Task item | Repeat verbatim, and only, the lines of the data below, beginning at the line that contains "Residues are numbered" and stopping after the line that contains "## Variant 1".

Source data |

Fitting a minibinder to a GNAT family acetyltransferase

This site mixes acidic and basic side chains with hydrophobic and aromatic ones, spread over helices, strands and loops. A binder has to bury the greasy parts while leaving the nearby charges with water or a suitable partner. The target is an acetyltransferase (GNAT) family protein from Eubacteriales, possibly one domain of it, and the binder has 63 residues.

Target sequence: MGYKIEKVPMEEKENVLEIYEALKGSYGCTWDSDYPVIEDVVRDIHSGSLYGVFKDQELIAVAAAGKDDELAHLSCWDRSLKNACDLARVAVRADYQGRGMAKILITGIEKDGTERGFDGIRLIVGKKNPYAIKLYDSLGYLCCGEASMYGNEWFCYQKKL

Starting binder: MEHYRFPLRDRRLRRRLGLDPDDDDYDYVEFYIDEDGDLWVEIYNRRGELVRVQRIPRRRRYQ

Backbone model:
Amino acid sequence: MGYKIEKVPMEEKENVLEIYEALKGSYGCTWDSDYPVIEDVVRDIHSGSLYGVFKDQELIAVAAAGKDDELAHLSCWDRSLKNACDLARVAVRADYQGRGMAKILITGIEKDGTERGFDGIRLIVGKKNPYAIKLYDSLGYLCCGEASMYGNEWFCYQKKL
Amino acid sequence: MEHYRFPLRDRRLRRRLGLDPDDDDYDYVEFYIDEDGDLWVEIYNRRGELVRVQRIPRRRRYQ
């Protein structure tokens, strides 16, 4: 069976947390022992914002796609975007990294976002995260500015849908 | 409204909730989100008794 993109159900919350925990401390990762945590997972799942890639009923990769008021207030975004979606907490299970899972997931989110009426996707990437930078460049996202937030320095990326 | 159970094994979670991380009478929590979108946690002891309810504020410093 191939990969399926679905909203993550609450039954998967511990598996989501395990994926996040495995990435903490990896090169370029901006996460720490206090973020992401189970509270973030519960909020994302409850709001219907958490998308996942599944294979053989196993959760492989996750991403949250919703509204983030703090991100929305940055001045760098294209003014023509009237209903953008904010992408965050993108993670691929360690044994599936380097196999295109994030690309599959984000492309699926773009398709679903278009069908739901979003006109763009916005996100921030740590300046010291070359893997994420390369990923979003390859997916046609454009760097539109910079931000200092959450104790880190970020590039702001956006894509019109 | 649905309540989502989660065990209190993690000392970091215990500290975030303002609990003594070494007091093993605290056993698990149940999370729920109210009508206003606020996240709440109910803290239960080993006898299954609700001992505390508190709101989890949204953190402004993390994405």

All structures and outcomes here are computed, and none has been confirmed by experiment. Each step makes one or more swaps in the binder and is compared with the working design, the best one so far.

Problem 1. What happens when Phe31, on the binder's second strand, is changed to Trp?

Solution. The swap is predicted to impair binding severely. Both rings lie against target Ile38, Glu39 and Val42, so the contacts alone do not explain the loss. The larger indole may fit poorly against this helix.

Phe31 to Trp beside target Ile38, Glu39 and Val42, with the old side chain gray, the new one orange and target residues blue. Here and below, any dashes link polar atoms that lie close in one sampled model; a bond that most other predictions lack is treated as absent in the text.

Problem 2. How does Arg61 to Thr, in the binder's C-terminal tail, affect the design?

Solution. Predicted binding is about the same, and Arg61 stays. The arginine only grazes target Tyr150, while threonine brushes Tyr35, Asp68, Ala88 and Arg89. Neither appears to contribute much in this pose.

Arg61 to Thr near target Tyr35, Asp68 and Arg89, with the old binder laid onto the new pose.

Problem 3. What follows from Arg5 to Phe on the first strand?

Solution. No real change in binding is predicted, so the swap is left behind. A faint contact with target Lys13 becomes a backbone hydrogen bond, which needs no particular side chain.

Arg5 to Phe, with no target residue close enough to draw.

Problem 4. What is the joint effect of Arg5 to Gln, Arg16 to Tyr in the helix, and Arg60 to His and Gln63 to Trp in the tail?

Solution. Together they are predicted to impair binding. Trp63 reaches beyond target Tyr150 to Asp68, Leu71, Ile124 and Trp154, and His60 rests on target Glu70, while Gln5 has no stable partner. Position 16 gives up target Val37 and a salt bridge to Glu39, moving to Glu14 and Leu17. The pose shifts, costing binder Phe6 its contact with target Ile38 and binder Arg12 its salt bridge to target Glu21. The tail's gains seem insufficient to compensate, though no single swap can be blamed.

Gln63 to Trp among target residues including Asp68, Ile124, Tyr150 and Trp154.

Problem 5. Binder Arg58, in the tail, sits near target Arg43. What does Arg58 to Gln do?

==

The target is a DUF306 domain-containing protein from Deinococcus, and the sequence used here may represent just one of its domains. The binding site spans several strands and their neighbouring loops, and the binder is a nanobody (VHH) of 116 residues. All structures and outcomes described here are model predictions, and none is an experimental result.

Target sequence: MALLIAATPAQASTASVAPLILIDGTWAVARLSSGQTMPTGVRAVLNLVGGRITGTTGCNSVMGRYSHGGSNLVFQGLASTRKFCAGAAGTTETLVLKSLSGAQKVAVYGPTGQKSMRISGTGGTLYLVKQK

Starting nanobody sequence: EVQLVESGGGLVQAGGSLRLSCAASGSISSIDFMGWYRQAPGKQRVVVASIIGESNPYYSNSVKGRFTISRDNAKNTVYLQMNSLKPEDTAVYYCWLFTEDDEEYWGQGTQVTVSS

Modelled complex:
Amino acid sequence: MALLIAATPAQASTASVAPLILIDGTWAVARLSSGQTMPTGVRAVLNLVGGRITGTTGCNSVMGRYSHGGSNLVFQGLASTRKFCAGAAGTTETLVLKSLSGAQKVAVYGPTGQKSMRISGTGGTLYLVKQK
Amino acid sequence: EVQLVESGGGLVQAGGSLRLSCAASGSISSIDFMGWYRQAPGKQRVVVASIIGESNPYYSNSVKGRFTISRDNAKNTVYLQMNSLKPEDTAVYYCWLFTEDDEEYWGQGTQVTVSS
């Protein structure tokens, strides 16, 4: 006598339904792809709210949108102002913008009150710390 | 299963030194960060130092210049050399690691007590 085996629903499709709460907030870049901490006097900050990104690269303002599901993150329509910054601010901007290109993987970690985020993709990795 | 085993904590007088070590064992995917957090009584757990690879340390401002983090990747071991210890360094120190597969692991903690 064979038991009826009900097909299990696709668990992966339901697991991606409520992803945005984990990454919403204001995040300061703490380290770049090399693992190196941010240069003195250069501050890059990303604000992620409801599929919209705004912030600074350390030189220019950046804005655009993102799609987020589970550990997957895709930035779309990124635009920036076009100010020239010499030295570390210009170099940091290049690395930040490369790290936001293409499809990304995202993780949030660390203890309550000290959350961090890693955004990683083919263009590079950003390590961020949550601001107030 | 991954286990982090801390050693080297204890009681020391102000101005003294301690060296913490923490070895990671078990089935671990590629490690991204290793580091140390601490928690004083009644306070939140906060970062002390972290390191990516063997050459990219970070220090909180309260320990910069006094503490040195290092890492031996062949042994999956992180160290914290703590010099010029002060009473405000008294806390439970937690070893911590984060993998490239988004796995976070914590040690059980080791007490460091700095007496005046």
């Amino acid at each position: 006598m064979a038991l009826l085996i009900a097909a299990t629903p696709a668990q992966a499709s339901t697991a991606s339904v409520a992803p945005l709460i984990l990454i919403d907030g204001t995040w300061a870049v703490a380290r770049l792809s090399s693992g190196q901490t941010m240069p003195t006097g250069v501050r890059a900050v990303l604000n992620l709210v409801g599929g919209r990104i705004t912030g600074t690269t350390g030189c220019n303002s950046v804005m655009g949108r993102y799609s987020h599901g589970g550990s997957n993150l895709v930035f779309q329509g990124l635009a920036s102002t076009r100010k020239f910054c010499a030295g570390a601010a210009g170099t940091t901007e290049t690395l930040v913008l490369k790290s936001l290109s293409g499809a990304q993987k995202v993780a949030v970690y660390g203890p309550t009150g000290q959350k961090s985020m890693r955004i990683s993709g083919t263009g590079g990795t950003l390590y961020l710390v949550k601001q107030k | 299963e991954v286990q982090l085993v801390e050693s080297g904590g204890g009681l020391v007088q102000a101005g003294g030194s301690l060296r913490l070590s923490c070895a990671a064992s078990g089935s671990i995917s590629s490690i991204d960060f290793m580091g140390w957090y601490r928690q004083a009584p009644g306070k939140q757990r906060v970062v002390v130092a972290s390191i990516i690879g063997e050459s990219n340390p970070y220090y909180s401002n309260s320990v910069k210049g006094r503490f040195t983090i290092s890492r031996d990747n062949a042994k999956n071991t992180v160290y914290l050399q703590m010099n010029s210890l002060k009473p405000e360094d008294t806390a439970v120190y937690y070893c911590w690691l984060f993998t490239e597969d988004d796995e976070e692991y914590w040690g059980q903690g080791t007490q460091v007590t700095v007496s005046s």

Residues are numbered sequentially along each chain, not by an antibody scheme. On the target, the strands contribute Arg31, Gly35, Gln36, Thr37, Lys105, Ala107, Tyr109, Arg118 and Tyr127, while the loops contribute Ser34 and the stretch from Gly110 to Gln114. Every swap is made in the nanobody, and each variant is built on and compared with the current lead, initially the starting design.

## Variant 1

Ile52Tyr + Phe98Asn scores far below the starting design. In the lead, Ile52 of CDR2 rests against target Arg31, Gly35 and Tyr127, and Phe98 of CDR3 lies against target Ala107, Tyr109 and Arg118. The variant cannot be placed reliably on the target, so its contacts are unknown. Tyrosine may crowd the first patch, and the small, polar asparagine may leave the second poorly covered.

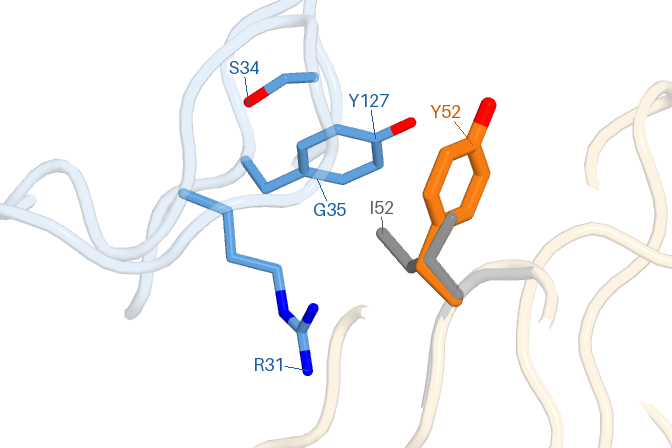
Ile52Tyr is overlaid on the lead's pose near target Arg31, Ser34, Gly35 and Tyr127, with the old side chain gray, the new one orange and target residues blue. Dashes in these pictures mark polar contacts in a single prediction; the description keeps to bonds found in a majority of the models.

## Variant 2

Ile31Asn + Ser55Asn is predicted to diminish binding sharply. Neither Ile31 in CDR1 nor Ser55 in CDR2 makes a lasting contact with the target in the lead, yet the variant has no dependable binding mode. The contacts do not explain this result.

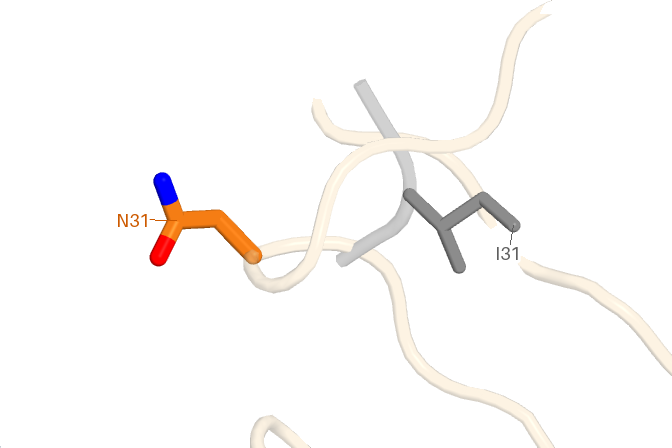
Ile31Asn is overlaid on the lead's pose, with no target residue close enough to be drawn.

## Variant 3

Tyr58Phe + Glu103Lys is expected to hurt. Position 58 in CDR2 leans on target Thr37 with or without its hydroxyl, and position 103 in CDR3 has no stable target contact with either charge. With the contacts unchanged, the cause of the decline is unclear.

Finished exercise |
Residues are numbered sequentially along each chain, not by an antibody scheme. On the target, the strands contribute Arg31, Gly35, Gln36, Thr37, Lys105, Ala107, Tyr109, Arg118 and Tyr127, while the loops contribute Ser34 and the stretch from Gly110 to Gln114. Every swap is made in the nanobody, and each variant is built on and compared with the current lead, initially the starting design.

## Variant 1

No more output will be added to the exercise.